The Environmental Protection Agency (EPA) in July announced the threat of an unspecified action against DuPont for withholding for decades critically important health studies on a toxic ingredient of Teflon, known as C-8 or PFOA.

DuPont denies the agency's allegations.

EPA charges that DuPont's failure to disclose critical data allowed the company to pollute the blood of virtually every person in the United States with a Teflon chemical that the company knew was toxic.

EPA said in its complaint that its ongoing actions to assess environmental pollution and human contamination from the chemical "might have been more expeditious had the data Ö been submitted by DuPont ... in 1981."

Agency officials avoided any details of the consequences for DuPont, though they said they would "likely" not seek the maximum possible fine of $300 million.

Agency officials did say that they would consider the option of "negotiating" an unspecified "resolution" with the company, and that the fine could be just a few million dollars.

Teflon and related C-8 sales now net DuPont $200 million in annual profit.

The Washington, D.C.-based Environmental Working Group (EWG) unearthed company documents showing DuPont's deliberate withholding of the health and toxicity studies as well as evidence of widespread drinking water contamination. The group filed a petition in April 2003 that prompted the Agency's investigation and action.

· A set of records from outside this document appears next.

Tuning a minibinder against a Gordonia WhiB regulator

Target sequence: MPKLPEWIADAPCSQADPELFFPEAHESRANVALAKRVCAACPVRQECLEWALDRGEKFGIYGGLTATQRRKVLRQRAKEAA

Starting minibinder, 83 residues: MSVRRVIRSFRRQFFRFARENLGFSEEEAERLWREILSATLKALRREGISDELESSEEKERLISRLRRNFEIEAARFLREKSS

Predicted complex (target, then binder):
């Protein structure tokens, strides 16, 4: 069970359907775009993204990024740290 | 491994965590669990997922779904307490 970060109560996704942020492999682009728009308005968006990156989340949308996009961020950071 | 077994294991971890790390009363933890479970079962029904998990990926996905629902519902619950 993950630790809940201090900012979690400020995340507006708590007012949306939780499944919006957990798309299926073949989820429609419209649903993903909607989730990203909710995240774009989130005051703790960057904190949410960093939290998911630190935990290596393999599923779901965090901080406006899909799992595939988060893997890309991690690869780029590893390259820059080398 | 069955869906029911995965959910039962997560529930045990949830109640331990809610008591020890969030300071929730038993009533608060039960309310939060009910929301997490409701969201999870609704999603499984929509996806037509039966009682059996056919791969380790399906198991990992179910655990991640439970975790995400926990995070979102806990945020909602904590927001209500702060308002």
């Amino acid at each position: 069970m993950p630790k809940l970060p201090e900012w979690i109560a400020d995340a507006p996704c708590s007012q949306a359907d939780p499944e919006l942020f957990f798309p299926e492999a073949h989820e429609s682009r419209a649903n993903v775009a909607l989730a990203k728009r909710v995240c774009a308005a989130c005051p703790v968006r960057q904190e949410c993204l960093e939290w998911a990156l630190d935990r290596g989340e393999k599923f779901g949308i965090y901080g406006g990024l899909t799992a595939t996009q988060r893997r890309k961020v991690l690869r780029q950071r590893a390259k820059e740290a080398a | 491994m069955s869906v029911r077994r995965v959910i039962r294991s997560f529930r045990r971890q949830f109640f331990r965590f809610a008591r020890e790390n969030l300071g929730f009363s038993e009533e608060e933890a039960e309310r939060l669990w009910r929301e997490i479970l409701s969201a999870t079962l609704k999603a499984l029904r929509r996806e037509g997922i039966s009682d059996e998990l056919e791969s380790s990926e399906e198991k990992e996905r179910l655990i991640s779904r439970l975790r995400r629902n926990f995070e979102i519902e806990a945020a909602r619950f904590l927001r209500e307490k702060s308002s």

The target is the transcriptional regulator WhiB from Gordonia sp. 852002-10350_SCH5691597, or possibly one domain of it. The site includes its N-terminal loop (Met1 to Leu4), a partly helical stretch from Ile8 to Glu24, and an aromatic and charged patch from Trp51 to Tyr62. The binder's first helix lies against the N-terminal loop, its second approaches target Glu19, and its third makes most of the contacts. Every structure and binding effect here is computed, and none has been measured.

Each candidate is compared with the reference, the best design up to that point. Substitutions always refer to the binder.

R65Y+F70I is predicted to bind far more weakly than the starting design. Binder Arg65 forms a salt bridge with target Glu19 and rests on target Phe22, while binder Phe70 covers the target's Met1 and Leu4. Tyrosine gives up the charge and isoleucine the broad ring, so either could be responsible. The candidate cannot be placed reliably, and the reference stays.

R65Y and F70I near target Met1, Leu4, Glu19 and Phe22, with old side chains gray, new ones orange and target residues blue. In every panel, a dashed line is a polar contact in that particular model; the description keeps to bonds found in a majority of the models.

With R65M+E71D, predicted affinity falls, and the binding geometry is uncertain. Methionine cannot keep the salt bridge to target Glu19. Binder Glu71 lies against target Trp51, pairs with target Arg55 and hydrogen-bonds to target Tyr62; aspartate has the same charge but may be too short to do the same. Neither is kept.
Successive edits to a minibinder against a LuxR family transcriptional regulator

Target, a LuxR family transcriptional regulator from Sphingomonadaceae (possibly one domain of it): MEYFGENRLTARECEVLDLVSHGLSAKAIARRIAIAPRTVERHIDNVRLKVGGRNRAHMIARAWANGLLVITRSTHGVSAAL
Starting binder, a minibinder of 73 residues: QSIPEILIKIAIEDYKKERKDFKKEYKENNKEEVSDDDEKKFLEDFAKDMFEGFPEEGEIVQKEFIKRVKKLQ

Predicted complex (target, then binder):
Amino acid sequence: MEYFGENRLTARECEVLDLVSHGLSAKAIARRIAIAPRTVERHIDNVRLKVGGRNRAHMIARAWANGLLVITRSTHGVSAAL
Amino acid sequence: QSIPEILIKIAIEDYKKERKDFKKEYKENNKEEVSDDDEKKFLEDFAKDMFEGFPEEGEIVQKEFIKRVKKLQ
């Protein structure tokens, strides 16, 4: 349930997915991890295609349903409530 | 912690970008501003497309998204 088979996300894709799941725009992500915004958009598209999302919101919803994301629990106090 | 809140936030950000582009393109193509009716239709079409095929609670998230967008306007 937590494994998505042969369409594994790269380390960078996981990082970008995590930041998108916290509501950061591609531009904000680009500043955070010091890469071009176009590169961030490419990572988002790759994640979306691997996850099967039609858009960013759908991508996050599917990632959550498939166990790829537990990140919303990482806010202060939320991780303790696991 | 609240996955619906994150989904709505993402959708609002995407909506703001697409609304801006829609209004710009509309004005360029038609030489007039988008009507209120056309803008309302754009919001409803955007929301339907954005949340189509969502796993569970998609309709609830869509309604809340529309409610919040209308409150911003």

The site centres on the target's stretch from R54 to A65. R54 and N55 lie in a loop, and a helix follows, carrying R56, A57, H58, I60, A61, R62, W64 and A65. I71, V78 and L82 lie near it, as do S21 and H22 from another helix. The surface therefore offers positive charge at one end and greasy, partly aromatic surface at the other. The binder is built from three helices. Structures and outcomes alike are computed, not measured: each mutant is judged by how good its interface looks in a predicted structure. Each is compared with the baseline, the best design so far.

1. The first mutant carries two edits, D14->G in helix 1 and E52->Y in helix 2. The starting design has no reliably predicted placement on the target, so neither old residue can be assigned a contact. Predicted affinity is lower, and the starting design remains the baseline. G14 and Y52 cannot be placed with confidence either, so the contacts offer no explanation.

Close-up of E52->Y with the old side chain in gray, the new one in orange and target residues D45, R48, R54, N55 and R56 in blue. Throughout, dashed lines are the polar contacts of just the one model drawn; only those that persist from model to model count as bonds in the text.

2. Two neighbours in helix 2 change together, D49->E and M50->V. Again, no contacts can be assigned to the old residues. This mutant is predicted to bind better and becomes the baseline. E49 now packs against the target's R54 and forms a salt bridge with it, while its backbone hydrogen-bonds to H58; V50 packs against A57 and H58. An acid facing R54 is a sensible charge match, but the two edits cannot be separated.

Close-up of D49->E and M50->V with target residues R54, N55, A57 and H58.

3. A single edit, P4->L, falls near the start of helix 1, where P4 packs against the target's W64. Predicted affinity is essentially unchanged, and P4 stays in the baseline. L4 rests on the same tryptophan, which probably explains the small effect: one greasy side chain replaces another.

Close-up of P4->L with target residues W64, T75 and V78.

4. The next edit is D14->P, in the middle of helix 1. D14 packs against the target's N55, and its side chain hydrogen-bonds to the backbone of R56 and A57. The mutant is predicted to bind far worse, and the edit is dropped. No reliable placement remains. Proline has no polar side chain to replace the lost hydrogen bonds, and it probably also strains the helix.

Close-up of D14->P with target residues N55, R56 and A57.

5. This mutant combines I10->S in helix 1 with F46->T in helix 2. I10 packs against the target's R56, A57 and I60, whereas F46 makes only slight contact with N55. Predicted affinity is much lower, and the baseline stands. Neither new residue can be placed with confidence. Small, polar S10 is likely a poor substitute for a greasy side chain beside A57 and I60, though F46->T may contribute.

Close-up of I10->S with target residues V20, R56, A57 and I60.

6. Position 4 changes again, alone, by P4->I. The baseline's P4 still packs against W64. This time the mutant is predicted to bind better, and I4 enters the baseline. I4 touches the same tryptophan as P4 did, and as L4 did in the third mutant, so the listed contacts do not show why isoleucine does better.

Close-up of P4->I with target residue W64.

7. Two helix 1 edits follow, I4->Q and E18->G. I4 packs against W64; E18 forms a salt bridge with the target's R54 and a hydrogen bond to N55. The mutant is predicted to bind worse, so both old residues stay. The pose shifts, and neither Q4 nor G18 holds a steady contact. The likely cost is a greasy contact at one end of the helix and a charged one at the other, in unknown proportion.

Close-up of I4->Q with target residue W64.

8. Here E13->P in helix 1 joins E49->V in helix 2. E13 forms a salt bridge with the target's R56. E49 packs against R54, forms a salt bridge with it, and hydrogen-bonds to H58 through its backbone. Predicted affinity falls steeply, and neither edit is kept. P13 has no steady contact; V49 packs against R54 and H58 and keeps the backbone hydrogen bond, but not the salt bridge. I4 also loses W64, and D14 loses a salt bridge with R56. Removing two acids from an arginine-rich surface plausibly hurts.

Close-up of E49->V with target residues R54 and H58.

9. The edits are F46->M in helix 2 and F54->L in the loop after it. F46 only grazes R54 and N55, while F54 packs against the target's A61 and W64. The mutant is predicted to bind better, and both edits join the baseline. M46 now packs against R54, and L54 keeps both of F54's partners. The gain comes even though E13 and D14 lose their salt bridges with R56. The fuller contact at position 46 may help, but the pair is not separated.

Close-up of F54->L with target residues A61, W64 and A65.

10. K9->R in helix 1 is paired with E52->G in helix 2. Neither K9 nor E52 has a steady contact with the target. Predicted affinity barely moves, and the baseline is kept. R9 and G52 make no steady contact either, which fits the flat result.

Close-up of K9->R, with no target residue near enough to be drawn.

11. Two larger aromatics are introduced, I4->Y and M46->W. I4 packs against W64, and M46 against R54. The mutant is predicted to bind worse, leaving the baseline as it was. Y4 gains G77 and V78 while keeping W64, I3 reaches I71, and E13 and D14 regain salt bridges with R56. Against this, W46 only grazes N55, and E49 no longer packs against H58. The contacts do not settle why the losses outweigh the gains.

"This is shaping up as another in a long series of industry-friendly environmental ëenforcement' actions by the Bush EPA," says EWG President Ken Cook. "This time DuPont was caught in three serious violations of federal pollution laws. In the Bush administration, that automatically triggers the ëthree strikes and we'll talk' policy."

The EWG complaint alleged -- and EPA found -- that DuPont illegally withheld knowledge of drinking water contamination with the Teflon chemical, C-8, for 17 years, from 1984 through 2001.

EWG recently posted e-mails from DuPont attorney Bernard Reilly showing that the company continued through the spring of 2004 to withhold critical drinking water contamination data from the affected communities.